1. A pre-compression tank for EPP particles with good pre-compression effect, characterized in that: Includes a pre-pressurization tank (10) and a residual pressure conversion mechanism (20) connected to the pre-pressurization tank (10) and realizing residual pressure utilization. The residual pressure conversion mechanism (20) includes a cabinet (210), a cyclone separator (240) installed in the cabinet (210) for intercepting residual particles in the gas discharged from the pre-pressurization tank (10), a condenser dehumidifier (250) installed in the cabinet (210) for dehumidifying the gas discharged from the cyclone separator (240), and an activated carbon filter tower (260) installed in the cabinet (210) for filtering the dehumidified gas.

2. The EPP particle pre-compression tank with good pre-compression effect according to claim 1, characterized in that: Each of the pre-pressurized tanks (10) is equipped with an air inlet pipe (110) and an exhaust pipe (120), and an electrically controlled valve a (130) is installed between the air inlet pipe (110), the exhaust pipe (120) and the pre-pressurized tank (10).

3. The EPP particle pre-compression tank with good pre-compression effect according to claim 1, characterized in that: The cabinet (210) is equipped with a transfer pipe a (220) and a transfer pipe b (230). The cabinet (210) is provided with several air inlets (222) that communicate with the transfer pipe a (220). An electric control valve b (221) is installed between the air inlet (222) and the transfer pipe a (220). The cabinet (210) is provided with several exhaust ports (232) that communicate with the transfer pipe b (230).
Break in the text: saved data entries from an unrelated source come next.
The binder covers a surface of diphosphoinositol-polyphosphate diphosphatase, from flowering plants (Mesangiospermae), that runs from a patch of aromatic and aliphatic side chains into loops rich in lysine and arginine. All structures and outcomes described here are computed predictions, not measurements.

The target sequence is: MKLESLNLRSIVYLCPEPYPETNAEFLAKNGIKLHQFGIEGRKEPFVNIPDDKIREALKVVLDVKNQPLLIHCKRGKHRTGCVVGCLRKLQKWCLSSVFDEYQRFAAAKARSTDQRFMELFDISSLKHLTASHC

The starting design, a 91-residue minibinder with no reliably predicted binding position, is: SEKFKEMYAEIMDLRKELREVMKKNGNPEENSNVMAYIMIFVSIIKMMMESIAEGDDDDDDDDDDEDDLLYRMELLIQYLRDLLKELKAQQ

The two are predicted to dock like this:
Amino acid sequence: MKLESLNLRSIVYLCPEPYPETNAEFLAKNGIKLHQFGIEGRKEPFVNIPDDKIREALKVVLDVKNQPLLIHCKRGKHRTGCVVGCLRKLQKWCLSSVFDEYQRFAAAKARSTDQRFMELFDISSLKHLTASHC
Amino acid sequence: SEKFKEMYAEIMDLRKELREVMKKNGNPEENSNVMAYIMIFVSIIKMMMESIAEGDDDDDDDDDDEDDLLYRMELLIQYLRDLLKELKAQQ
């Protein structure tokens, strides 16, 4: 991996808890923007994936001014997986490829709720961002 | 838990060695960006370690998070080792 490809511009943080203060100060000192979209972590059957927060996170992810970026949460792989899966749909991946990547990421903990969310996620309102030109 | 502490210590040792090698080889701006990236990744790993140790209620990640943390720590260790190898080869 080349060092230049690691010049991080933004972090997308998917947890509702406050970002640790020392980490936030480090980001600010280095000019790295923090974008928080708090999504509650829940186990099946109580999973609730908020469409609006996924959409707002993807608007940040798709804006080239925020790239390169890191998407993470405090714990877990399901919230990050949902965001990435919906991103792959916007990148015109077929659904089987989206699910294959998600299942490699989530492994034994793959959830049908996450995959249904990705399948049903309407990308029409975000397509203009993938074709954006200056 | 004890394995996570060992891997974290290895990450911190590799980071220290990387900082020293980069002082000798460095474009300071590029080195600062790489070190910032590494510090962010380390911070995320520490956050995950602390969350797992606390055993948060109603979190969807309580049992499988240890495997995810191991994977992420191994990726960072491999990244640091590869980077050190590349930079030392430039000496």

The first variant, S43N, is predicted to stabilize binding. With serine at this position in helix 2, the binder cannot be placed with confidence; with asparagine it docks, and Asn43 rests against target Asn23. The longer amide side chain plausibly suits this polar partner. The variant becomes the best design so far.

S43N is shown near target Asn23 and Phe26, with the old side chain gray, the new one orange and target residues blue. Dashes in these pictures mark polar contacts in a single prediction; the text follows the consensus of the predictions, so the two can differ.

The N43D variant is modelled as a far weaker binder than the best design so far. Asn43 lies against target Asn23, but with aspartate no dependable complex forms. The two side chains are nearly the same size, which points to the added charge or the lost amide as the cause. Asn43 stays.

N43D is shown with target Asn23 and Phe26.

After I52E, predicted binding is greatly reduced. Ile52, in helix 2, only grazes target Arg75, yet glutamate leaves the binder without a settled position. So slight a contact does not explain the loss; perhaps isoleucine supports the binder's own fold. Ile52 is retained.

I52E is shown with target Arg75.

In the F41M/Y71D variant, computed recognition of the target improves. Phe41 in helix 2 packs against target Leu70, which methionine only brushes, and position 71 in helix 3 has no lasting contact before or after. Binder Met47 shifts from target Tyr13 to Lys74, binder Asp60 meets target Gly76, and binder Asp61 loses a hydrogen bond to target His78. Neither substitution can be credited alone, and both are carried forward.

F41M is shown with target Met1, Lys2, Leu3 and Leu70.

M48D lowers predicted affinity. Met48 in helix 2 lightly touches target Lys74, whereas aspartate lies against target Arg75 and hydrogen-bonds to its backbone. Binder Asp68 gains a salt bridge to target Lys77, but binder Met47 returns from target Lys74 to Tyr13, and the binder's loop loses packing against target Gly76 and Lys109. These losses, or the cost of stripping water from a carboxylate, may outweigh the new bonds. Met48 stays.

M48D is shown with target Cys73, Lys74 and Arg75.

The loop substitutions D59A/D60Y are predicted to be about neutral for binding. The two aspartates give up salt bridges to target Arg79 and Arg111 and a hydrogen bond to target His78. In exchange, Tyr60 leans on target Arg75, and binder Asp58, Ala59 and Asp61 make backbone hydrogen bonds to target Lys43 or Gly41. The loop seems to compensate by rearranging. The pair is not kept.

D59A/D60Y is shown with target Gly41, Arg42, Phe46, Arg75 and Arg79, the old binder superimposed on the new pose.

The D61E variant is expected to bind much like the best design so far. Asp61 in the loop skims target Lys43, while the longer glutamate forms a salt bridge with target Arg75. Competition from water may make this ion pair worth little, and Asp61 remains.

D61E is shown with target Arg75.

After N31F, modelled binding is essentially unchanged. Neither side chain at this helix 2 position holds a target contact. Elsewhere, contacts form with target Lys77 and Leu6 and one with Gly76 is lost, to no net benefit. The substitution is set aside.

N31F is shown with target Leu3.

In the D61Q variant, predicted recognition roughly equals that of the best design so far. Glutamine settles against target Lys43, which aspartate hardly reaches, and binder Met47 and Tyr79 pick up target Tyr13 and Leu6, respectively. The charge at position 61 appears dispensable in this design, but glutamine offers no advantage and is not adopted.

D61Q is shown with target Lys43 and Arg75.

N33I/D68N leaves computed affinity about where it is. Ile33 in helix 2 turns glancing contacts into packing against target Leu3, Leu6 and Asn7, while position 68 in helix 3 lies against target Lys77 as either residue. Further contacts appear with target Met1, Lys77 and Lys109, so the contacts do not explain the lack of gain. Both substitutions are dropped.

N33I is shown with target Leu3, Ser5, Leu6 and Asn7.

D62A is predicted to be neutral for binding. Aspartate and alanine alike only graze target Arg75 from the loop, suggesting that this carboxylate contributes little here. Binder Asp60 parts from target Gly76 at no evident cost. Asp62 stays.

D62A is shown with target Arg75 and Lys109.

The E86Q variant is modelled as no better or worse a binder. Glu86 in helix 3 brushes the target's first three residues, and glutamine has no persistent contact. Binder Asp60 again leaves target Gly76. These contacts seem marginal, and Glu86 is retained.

An electric control valve c (231) is installed between the exhaust port (232) and the transfer pipe b (230).

4. The EPP particle pre-compression tank with good pre-compression effect according to claim 2, characterized in that: The exhaust pipe (120) is connected to and fixed to the air intake port (222), and the air intake pipe (110) is connected to and fixed to the exhaust port (232).

5. The EPP particle pre-compression tank with good pre-compression effect according to claim 3, characterized in that: The outlet of the transfer pipe a (220) is connected to and fixed to the inlet of the cyclone separator (240).

6. The EPP particle pre-compression tank with good pre-compression effect according to claim 1, characterized in that: The exhaust port of the cyclone separator (240) is connected to the condenser dehumidifier (250), and a collector (241) for collecting residual particles is installed at the bottom of the cyclone separator (240).

7. The EPP particle pre-compression tank with good pre-compression effect according to claim 1, characterized in that: A reflux pipe (270) is installed between the outlet of the activated carbon filter tower (260) and the inlet of the transfer pipe b (230), and an accumulator (280) is installed in the middle section of the reflux pipe (270).

8. The EPP particle pre-compression tank with good pre-compression effect according to claim 7, characterized in that: An electrically controlled three-way valve is installed between the accumulator and the return pipe (270).